Eğer Kuzey Irak'a girilmesi kararı alınır ve fiili bir operasyon başlatılırsa, bu durum şehit cenazelerinin sayısında kat be kat artışa neden olacak ve doğal olarak halkımızın tepkisi de artacaktır. Bu tepki, mevcut hükümetlerin politikalarına karşı yönlendirilecek ve dozu artarak devam edecektir.
Öte yandan, Kuzey Irak'a girilmemesi ve terör örgütleri vur-kaç taktiklerine devam etmesi durumunda da can kayıpları devam edecek, halkımızın tepkisi yine ortaya çıkacak ve dozu artacaktır. Bu durum, toplumda karamsarlığa ve umutsuzluğa yol açacak, adeta bir kısır döngüye sürükleneceğiz.
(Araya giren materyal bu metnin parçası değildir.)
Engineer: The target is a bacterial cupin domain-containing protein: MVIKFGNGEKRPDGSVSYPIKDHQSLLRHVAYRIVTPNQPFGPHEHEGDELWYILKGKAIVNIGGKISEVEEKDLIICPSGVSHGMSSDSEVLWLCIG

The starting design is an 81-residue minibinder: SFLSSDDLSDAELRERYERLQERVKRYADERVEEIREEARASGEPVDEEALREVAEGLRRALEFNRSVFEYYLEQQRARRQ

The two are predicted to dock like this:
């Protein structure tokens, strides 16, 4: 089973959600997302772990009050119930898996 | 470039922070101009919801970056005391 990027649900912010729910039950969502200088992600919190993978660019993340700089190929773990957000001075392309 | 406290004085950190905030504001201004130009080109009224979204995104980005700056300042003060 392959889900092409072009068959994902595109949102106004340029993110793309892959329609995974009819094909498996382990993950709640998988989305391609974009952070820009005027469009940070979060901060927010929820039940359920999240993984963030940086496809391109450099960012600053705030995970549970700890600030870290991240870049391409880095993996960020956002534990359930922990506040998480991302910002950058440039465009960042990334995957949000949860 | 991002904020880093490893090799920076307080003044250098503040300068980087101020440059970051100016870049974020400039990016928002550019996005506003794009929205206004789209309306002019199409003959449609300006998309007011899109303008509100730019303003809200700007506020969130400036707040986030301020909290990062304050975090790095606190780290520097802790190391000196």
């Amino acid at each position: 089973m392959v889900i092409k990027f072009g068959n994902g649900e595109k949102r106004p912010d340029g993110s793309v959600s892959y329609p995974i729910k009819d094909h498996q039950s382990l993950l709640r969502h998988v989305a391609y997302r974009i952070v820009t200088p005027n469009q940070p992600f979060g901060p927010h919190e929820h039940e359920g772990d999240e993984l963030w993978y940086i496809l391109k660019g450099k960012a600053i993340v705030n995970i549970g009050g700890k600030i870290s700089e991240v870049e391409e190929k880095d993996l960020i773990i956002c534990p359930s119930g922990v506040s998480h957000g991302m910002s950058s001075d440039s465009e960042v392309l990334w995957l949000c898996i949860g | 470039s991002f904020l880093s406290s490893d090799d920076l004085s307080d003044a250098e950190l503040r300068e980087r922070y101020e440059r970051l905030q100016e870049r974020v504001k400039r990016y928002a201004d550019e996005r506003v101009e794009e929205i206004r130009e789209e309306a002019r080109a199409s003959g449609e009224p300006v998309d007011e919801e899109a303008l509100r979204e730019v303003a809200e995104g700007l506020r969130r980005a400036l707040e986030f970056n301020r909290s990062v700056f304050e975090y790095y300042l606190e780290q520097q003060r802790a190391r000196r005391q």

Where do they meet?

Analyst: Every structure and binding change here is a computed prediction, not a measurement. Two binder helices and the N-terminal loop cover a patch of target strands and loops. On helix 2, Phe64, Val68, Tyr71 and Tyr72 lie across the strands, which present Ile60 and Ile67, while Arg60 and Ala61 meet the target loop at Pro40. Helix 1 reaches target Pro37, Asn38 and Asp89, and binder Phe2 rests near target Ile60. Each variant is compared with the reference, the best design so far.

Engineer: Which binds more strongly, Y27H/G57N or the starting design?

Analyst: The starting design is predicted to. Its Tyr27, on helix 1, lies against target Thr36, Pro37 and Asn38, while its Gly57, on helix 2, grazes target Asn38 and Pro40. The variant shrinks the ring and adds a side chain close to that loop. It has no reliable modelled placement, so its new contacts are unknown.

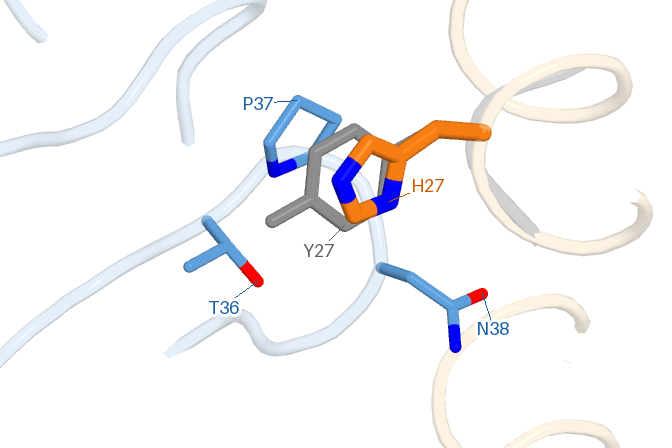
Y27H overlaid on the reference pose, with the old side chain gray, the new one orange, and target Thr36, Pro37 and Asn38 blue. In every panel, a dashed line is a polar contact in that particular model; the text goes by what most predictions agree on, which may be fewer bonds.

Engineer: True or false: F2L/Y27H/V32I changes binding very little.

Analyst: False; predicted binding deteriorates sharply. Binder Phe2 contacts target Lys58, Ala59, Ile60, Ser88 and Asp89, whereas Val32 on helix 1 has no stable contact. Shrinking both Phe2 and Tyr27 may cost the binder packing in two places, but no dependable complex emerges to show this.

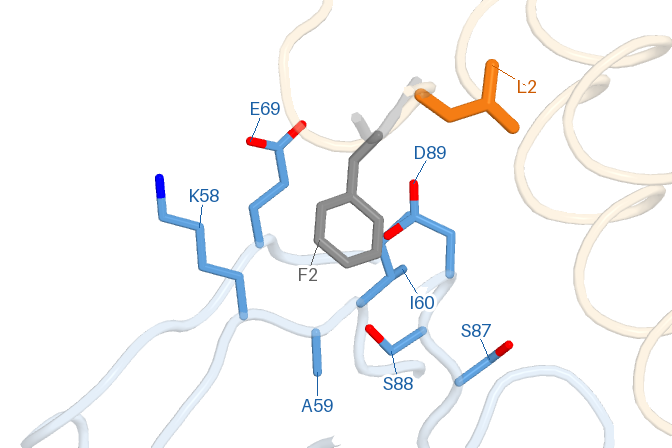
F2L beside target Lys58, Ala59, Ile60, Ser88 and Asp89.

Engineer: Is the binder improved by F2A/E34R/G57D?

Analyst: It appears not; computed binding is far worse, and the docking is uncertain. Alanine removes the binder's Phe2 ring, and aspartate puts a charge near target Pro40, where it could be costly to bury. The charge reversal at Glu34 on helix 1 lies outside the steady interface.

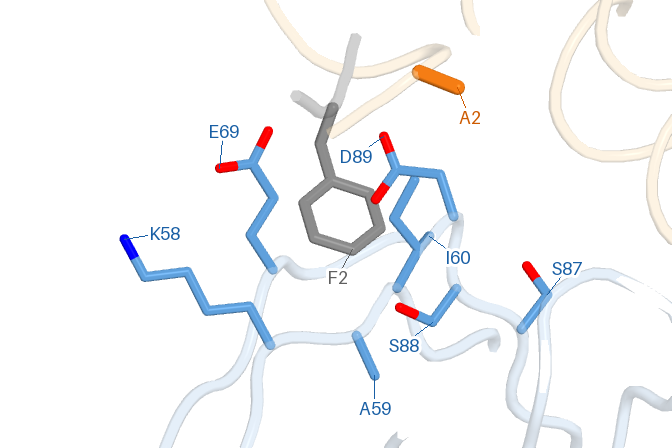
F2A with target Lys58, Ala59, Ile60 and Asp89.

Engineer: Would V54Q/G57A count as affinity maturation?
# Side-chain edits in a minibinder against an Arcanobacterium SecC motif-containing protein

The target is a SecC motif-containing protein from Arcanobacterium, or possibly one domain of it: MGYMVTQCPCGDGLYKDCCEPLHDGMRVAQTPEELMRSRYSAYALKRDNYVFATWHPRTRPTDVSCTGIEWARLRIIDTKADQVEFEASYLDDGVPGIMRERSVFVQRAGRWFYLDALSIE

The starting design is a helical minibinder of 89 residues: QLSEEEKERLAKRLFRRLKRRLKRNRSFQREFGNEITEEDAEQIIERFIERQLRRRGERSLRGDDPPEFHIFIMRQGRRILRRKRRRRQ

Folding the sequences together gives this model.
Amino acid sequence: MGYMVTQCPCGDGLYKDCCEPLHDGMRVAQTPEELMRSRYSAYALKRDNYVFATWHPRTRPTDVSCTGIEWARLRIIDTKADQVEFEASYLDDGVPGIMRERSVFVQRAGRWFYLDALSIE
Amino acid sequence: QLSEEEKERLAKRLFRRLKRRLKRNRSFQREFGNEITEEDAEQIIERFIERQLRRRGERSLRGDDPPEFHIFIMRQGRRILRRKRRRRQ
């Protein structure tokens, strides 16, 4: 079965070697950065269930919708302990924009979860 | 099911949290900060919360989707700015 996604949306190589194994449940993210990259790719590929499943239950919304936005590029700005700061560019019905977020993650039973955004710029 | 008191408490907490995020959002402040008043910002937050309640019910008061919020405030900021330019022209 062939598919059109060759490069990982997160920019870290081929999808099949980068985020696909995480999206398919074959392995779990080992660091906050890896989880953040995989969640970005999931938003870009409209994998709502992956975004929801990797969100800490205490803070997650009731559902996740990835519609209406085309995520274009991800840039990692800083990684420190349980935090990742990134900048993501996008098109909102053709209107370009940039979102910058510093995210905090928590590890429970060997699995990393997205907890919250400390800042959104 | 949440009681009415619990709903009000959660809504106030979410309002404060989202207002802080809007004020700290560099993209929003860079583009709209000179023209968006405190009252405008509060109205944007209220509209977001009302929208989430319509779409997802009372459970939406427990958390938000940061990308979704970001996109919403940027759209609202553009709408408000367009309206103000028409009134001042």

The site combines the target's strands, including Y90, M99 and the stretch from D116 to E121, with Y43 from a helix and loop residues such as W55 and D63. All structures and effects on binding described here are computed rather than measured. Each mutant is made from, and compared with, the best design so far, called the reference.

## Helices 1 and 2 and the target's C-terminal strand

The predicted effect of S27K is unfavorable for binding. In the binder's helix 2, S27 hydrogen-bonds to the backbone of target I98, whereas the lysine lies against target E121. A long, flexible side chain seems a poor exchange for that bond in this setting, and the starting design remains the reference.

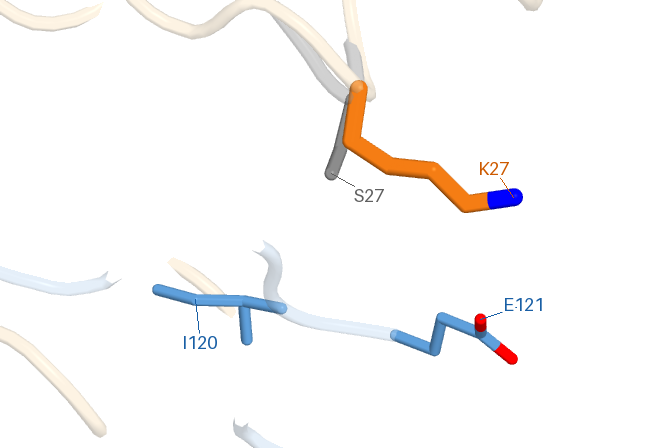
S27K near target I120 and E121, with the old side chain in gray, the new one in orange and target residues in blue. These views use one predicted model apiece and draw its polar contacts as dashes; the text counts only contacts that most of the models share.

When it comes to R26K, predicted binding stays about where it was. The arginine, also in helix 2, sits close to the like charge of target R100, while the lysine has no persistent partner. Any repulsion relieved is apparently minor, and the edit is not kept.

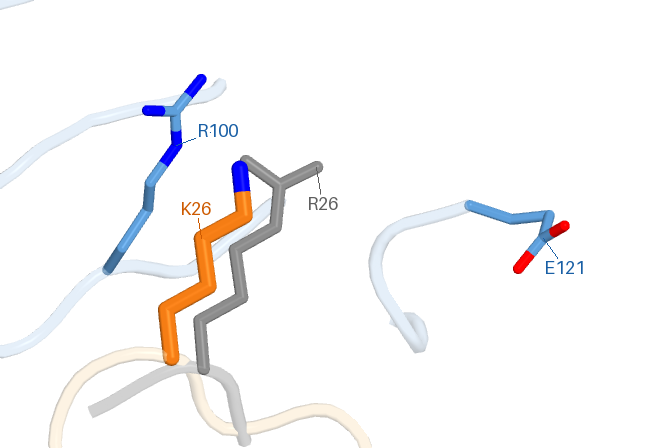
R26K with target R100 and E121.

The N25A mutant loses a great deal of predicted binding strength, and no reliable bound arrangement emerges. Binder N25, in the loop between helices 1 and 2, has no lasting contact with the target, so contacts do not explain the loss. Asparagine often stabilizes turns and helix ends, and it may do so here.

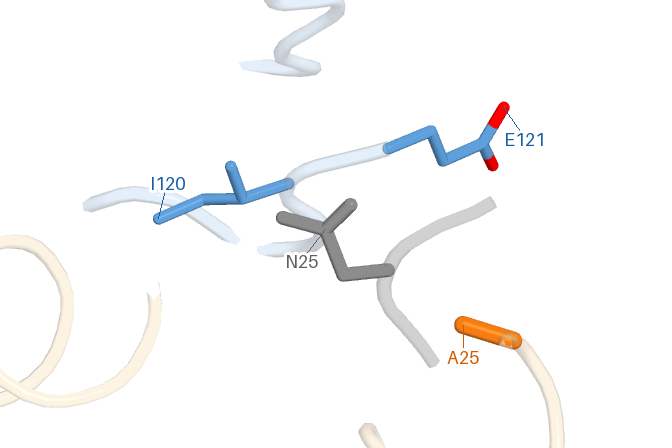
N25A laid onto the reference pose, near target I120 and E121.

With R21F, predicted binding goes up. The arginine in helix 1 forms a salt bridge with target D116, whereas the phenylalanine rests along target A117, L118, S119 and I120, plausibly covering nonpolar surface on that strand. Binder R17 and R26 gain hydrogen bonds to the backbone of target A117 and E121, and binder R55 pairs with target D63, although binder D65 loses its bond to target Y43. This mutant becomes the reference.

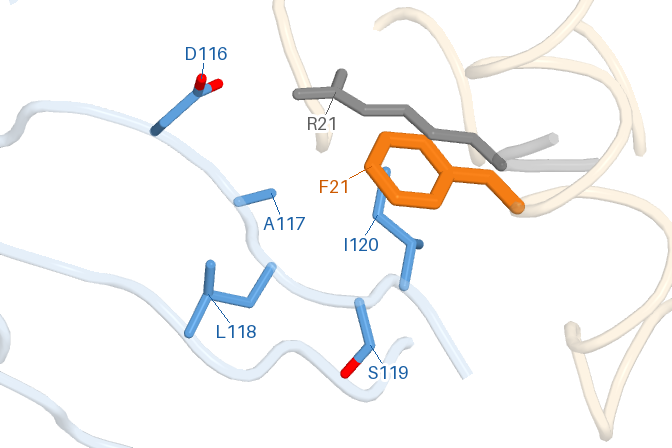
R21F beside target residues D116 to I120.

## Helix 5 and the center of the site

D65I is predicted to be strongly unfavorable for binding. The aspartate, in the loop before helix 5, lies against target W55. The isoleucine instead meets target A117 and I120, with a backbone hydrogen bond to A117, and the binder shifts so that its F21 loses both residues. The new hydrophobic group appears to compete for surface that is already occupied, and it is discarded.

Halkımızın tepkisi, hükümetlerin terörle mücadele politikalarının bir sonucu olarak görülebilir. Bu tepki, haklı sayılsa da agresif bir şekilde ifade ediliyor ve hükümetlerin tutumuna karşı bir uyarı niteliği taşıyor. Artık oturup bekleyemeyeceğimiz, eyleme geçilmesi gerektiği konusunda halkımızın sesi yükseliyor.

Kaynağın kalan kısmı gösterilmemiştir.